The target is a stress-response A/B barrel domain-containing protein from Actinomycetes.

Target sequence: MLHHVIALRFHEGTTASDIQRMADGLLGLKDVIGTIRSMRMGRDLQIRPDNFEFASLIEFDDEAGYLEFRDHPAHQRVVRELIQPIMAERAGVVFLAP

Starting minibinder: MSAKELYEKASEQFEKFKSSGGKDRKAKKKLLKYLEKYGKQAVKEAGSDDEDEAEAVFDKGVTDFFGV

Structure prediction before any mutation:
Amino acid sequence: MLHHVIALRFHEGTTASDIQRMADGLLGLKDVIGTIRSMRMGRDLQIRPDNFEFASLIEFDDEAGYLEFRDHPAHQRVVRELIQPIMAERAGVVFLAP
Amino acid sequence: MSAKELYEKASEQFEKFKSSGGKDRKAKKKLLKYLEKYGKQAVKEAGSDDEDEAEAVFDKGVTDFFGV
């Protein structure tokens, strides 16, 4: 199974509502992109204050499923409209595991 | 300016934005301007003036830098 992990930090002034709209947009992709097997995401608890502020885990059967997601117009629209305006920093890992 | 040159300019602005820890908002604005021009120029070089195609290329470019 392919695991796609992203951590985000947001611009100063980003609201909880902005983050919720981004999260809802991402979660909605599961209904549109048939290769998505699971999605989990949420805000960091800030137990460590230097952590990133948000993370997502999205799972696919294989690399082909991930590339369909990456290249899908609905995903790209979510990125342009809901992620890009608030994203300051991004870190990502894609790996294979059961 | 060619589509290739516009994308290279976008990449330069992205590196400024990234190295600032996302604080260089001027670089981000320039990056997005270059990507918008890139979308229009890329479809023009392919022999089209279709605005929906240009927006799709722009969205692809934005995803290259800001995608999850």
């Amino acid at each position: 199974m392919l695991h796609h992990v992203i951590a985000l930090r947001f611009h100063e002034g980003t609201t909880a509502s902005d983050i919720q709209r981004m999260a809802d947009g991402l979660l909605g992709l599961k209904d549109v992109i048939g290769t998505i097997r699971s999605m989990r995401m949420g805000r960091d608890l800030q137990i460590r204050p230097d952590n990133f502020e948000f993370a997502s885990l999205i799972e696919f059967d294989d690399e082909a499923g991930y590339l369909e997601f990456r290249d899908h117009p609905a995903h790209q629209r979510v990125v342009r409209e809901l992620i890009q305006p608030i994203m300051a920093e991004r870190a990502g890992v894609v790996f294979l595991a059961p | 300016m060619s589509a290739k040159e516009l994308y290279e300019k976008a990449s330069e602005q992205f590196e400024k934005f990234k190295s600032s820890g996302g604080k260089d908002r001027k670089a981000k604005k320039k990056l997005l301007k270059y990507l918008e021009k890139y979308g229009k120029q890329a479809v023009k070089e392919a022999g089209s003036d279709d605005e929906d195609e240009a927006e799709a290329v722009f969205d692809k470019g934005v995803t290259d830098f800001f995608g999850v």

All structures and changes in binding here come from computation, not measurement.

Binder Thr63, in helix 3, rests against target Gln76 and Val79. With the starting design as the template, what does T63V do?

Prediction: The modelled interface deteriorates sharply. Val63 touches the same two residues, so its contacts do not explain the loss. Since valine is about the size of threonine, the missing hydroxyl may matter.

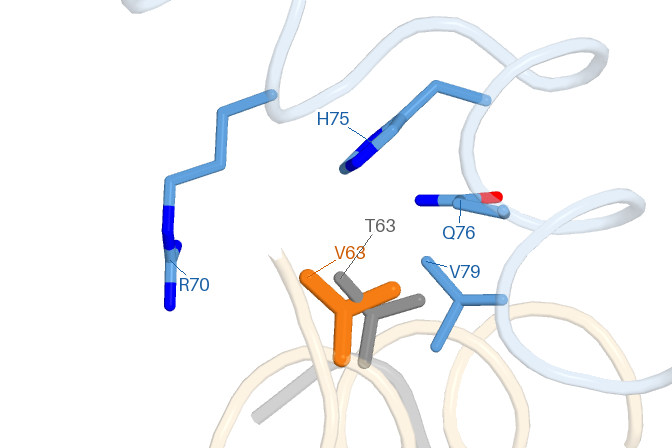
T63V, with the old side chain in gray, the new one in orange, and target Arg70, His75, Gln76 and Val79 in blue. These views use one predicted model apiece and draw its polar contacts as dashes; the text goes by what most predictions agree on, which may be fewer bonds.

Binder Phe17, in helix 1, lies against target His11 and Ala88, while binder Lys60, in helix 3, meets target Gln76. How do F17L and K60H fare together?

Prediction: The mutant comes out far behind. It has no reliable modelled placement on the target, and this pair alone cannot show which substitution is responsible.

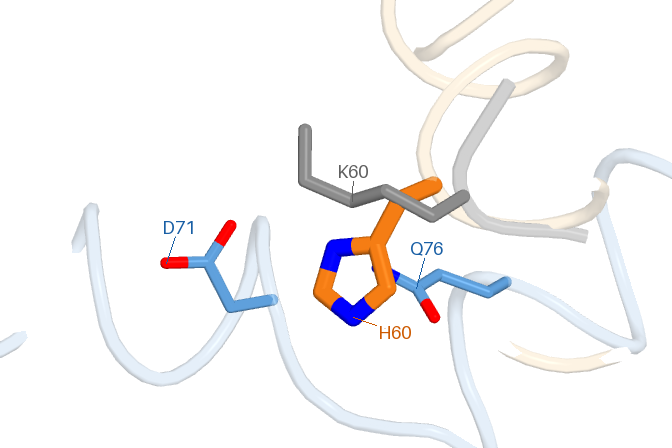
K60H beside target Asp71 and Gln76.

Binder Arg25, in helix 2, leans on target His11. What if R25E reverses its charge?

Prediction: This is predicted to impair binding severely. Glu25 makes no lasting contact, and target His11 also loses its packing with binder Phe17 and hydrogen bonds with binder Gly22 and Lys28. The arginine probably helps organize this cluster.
--------------------------------
Please retype exactly the lines from the one containing "Binder Phe17, in" to the last line of the records above, both included, without any pictures.

Binder Phe17, in helix 1, lies against target His11 and Ala88, while binder Lys60, in helix 3, meets target Gln76. How do F17L and K60H fare together?

Prediction: The mutant comes out far behind. It has no reliable modelled placement on the target, and this pair alone cannot show which substitution is responsible.

K60H beside target Asp71 and Gln76.

Binder Arg25, in helix 2, leans on target His11. What if R25E reverses its charge?

Prediction: This is predicted to impair binding severely. Glu25 makes no lasting contact, and target His11 also loses its packing with binder Phe17 and hydrogen bonds with binder Gly22 and Lys28. The arginine probably helps organize this cluster.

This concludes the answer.